To Your Health
July, 2019 (Vol. 13, Issue 07)
Drugged Into Dementia?
By Editorial Staff
Medication use comes with a potential price, no matter the drug; just listen to the laundry list of warnings that accompanies every TV ad for a new product. Here's one you may not have heard – or may not have realized because it's a possibility when taking any number of drugs: Medications may mess with your brain.
We're talking about dementia
– described by the Alzheimer's Association
as "a decline in mental ability severe enough to interfere with daily life." Alzheimer's disease is the most common dementia, but even memory loss, difficulty understanding things, and problems with communication and language are indicative of dementia.

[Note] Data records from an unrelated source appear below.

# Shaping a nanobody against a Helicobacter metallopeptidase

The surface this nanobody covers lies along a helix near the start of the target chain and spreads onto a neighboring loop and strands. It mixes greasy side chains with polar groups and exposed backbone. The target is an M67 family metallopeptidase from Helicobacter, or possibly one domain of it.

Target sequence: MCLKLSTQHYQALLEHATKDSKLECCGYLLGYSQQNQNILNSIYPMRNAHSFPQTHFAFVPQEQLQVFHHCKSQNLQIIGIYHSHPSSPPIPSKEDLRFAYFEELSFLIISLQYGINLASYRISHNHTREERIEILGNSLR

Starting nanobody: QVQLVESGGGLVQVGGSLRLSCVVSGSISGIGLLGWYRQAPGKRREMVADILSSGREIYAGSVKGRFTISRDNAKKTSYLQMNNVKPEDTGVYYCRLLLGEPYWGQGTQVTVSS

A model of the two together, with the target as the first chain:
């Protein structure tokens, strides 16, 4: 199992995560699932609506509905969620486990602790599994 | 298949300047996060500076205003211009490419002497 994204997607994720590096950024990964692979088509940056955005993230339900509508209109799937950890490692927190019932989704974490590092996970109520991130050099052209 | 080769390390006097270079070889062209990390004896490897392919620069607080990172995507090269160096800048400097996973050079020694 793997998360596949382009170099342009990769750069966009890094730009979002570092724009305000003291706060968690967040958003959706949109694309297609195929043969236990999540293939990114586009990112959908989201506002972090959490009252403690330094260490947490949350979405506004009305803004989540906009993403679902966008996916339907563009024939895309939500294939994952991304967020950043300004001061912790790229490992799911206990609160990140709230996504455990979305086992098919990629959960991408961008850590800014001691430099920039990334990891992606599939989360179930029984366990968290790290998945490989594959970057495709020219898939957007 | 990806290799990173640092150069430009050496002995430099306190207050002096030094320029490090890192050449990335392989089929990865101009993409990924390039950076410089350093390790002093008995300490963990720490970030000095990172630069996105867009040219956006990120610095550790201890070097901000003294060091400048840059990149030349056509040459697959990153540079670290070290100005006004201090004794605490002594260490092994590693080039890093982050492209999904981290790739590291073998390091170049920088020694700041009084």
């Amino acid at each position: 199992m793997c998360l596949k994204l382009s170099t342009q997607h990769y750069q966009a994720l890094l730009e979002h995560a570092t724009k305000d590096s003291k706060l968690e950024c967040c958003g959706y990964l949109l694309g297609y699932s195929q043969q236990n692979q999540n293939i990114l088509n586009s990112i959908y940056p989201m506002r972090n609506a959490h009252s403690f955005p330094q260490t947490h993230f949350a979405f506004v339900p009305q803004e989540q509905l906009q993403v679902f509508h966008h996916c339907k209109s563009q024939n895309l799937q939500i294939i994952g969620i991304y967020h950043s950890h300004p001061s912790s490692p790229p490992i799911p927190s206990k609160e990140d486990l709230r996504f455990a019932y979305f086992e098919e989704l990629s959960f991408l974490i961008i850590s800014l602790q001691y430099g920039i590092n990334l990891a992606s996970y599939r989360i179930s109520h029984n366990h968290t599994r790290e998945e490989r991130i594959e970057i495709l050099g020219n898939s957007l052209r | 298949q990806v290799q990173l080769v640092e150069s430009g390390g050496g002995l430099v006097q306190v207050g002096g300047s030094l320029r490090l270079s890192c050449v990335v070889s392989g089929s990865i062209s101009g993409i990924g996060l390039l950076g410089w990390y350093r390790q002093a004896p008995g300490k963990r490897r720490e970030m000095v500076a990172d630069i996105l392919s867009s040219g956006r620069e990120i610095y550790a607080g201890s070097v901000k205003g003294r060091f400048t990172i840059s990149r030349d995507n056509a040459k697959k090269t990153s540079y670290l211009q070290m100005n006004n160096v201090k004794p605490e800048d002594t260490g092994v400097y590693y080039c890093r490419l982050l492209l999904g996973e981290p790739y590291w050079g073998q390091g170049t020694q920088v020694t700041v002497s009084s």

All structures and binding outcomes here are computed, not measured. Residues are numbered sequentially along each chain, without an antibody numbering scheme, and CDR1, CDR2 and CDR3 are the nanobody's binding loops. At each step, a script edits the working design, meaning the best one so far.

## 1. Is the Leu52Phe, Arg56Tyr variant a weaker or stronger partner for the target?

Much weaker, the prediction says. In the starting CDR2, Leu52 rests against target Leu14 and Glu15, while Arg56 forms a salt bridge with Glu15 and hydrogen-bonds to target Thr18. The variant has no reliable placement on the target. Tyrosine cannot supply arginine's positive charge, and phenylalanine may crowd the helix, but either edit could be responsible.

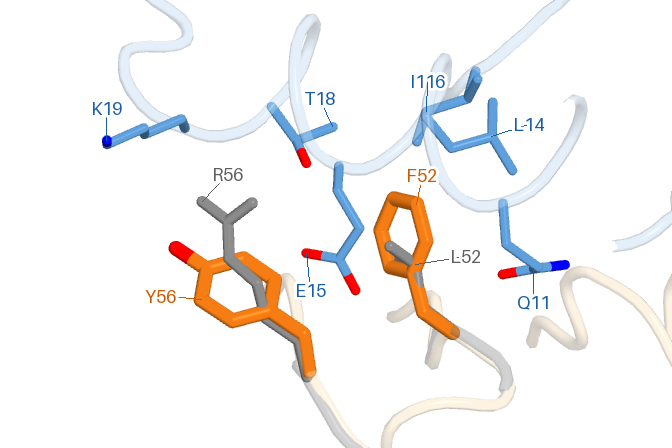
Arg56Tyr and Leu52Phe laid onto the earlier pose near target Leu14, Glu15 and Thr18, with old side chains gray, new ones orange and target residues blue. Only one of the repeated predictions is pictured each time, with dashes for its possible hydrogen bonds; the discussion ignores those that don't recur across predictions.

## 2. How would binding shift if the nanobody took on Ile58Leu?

Now back to the medication issue. According to a large study in JAMA Internal Medicine, seniors who take any of several common classes of drugs are more likely to suffer dementia than seniors who don't; and the risk of dementia increases with increased drug exposure. Drug classes positively associated with dementia include anticholinergic antidepressants, antiparkinson drugs, antipsychotic drugs, bladder antimuscarinics, and antiepileptic drugs, per the study.
Considering how many older adults take multiple medications – a growing problem deemed polypharmacy – every senior or caretaker of a senior should ensure their doctor answers one important question before filling a prescription: Do I need to take this drug, or are nondrug alternatives available that are just as effective (and safer)? It's a question that could save your life or the life of someone you love.